▸ PROBLEM STATEMENT
Begin at the top of the records below and return each line exactly through the line with "Step 3. Would". Skip pictures.

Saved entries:
»»

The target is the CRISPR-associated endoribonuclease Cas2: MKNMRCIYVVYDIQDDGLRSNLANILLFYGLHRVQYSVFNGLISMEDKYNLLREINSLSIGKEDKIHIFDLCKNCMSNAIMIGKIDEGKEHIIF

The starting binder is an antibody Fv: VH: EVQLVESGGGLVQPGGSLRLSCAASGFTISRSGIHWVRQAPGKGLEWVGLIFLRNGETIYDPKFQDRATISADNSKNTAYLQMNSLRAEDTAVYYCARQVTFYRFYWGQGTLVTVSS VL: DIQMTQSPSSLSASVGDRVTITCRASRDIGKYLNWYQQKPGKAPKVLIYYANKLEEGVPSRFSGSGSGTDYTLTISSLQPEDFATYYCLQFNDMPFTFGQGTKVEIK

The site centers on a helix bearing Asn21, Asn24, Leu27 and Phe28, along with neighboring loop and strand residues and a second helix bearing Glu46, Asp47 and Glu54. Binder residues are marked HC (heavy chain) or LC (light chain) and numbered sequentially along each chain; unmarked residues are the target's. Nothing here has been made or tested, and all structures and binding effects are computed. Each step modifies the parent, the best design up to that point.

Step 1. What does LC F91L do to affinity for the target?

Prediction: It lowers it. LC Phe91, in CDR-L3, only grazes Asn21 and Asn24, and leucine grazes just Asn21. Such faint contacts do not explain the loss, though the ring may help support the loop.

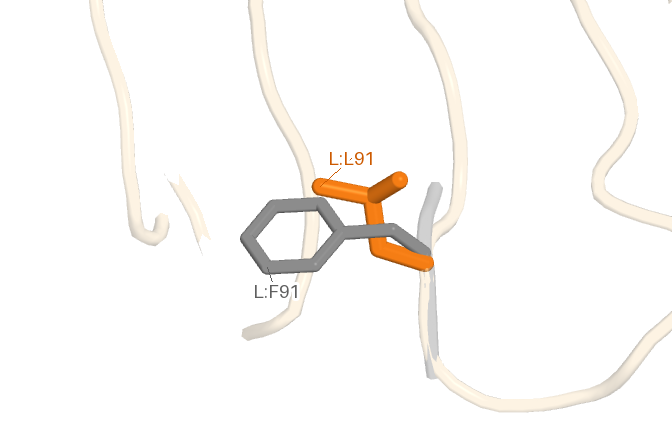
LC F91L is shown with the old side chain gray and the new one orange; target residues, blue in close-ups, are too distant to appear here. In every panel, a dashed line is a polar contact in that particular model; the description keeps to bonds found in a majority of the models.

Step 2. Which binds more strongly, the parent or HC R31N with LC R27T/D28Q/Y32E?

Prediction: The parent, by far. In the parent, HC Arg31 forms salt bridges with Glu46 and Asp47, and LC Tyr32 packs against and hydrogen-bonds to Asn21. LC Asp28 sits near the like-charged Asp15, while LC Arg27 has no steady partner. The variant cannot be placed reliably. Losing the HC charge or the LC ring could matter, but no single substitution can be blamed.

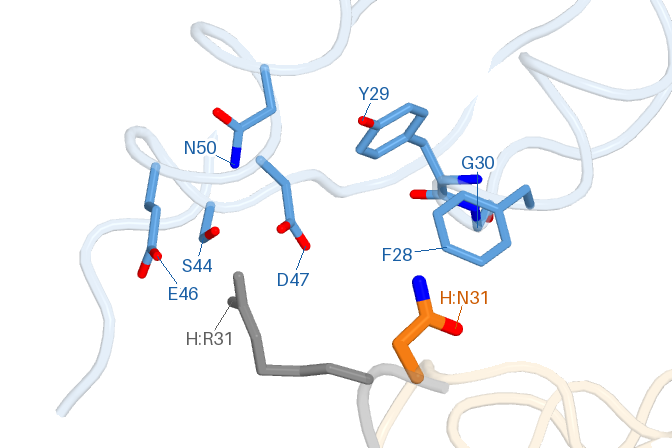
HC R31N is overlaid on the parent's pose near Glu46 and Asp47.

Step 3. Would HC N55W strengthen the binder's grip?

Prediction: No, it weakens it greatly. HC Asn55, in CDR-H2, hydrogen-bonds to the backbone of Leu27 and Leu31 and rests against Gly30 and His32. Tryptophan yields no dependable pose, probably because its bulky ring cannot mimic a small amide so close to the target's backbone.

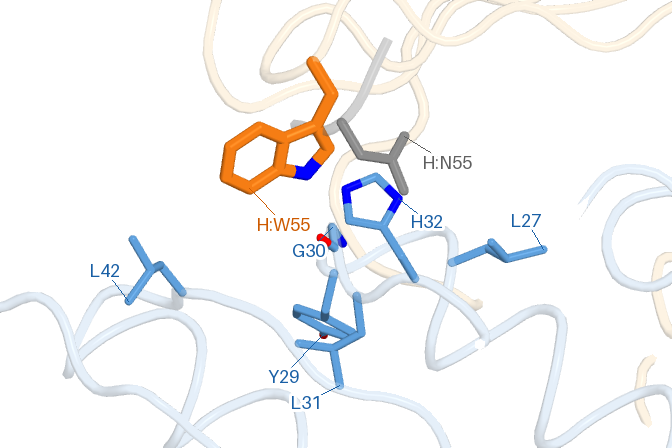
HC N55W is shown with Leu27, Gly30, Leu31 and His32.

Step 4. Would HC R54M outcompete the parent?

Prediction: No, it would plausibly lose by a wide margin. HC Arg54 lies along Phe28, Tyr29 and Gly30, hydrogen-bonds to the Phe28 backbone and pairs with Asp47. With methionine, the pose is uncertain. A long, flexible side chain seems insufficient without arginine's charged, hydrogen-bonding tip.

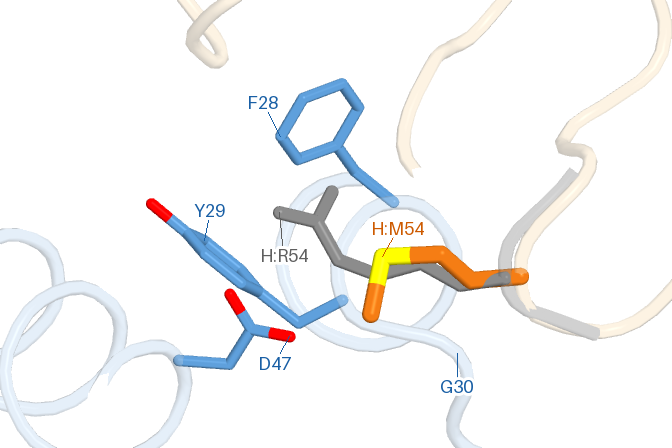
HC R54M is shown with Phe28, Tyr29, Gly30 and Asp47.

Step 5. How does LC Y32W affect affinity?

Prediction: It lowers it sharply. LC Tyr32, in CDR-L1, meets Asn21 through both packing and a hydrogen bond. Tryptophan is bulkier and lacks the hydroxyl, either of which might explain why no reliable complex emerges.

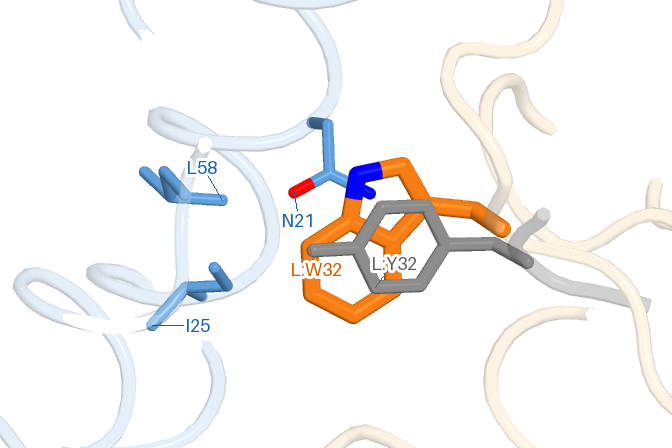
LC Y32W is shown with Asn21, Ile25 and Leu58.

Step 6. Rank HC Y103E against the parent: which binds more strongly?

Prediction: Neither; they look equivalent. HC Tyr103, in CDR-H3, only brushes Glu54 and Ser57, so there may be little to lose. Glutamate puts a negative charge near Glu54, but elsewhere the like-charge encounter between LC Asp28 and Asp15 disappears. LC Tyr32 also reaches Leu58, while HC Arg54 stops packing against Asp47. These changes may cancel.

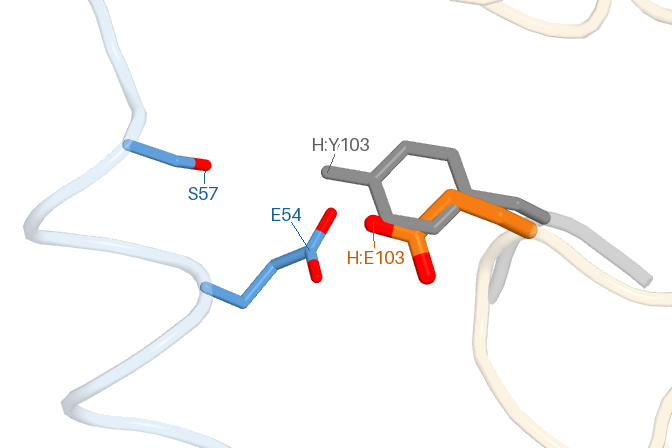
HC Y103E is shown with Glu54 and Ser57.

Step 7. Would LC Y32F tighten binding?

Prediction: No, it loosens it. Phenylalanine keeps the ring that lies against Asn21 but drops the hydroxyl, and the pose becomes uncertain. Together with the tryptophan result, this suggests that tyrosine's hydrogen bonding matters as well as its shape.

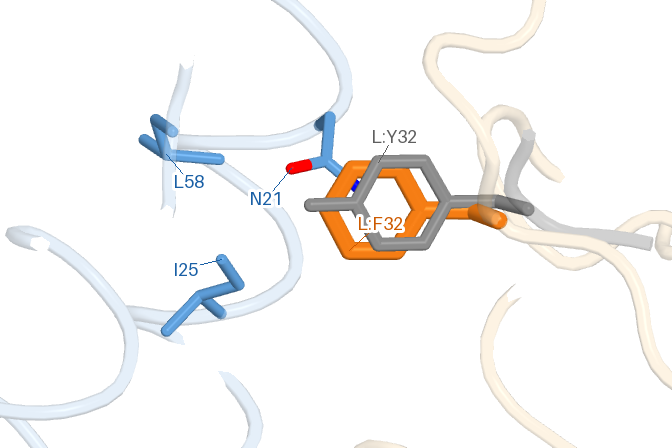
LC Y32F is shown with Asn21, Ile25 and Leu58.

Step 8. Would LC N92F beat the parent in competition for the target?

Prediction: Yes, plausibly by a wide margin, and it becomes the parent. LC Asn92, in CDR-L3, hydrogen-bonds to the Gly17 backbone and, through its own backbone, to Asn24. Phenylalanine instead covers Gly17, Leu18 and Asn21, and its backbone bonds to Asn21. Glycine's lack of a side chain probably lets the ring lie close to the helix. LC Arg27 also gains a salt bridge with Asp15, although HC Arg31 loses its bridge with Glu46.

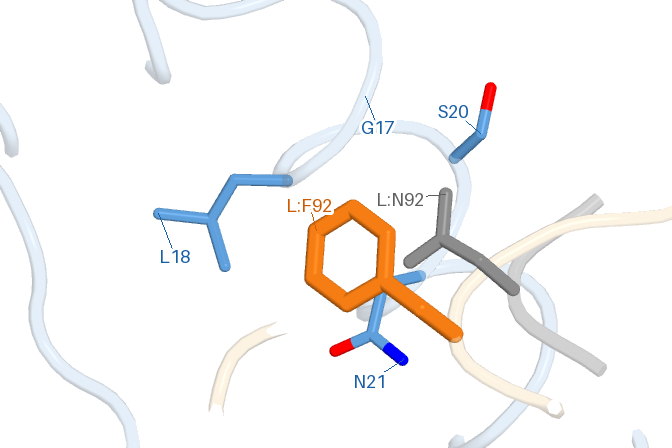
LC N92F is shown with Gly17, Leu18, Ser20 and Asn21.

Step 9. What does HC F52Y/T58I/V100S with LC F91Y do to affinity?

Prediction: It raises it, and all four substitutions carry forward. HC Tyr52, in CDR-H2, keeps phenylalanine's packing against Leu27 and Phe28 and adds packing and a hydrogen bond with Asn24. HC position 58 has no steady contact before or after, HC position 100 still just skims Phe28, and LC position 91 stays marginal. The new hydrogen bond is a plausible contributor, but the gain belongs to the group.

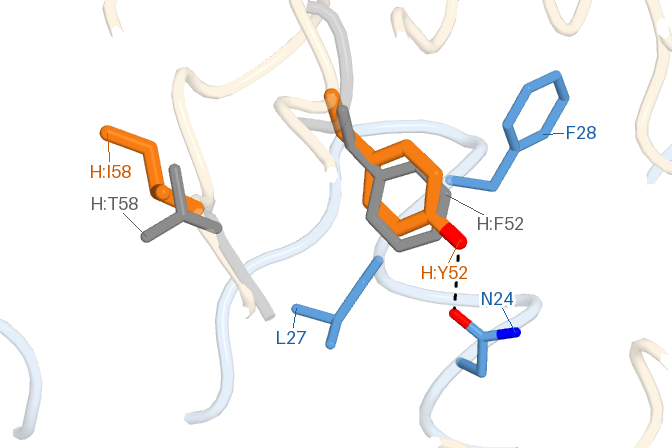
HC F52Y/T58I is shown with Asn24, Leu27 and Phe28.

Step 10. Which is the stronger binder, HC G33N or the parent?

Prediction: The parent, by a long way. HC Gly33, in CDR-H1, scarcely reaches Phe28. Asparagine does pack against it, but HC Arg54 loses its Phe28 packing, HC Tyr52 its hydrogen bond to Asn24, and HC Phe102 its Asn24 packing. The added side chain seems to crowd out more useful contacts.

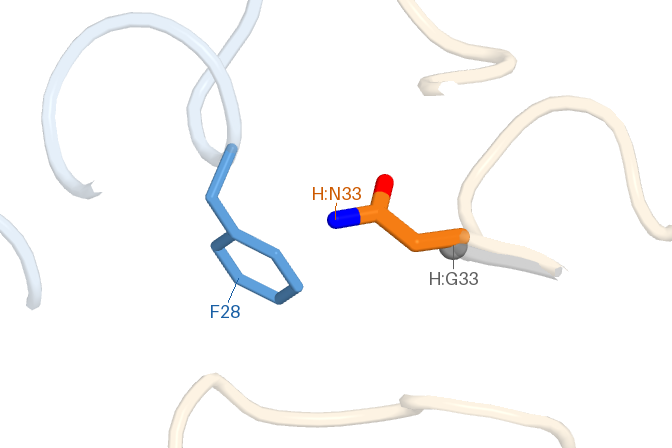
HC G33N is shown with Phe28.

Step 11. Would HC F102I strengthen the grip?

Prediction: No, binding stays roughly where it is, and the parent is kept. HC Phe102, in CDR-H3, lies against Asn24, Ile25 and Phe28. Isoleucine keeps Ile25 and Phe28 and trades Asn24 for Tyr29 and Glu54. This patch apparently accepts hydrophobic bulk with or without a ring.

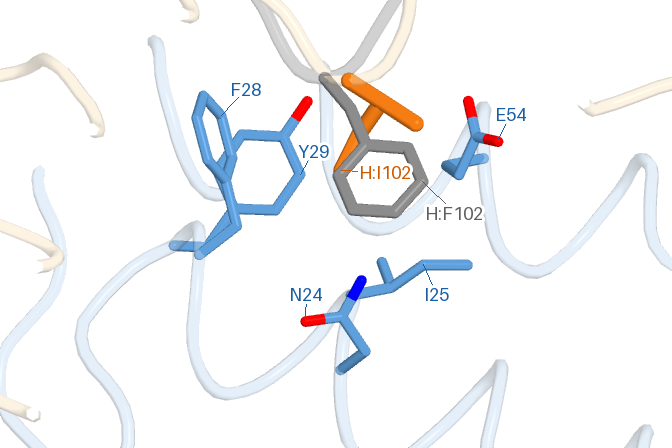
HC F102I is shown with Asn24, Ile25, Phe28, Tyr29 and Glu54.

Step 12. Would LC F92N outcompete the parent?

««

▸ RESPONSE TO THE EXERCISE
The target is the CRISPR-associated endoribonuclease Cas2: MKNMRCIYVVYDIQDDGLRSNLANILLFYGLHRVQYSVFNGLISMEDKYNLLREINSLSIGKEDKIHIFDLCKNCMSNAIMIGKIDEGKEHIIF

The starting binder is an antibody Fv: VH: EVQLVESGGGLVQPGGSLRLSCAASGFTISRSGIHWVRQAPGKGLEWVGLIFLRNGETIYDPKFQDRATISADNSKNTAYLQMNSLRAEDTAVYYCARQVTFYRFYWGQGTLVTVSS VL: DIQMTQSPSSLSASVGDRVTITCRASRDIGKYLNWYQQKPGKAPKVLIYYANKLEEGVPSRFSGSGSGTDYTLTISSLQPEDFATYYCLQFNDMPFTFGQGTKVEIK

The site centers on a helix bearing Asn21, Asn24, Leu27 and Phe28, along with neighboring loop and strand residues and a second helix bearing Glu46, Asp47 and Glu54. Binder residues are marked HC (heavy chain) or LC (light chain) and numbered sequentially along each chain; unmarked residues are the target's. Nothing here has been made or tested, and all structures and binding effects are computed. Each step modifies the parent, the best design up to that point.

Step 1. What does LC F91L do to affinity for the target?

Prediction: It lowers it. LC Phe91, in CDR-L3, only grazes Asn21 and Asn24, and leucine grazes just Asn21. Such faint contacts do not explain the loss, though the ring may help support the loop.

LC F91L is shown with the old side chain gray and the new one orange; target residues, blue in close-ups, are too distant to appear here. In every panel, a dashed line is a polar contact in that particular model; the description keeps to bonds found in a majority of the models.

Step 2. Which binds more strongly, the parent or HC R31N with LC R27T/D28Q/Y32E?

Prediction: The parent, by far. In the parent, HC Arg31 forms salt bridges with Glu46 and Asp47, and LC Tyr32 packs against and hydrogen-bonds to Asn21. LC Asp28 sits near the like-charged Asp15, while LC Arg27 has no steady partner. The variant cannot be placed reliably. Losing the HC charge or the LC ring could matter, but no single substitution can be blamed.

HC R31N is overlaid on the parent's pose near Glu46 and Asp47.

Step 3. Would HC N55W strengthen the binder's grip?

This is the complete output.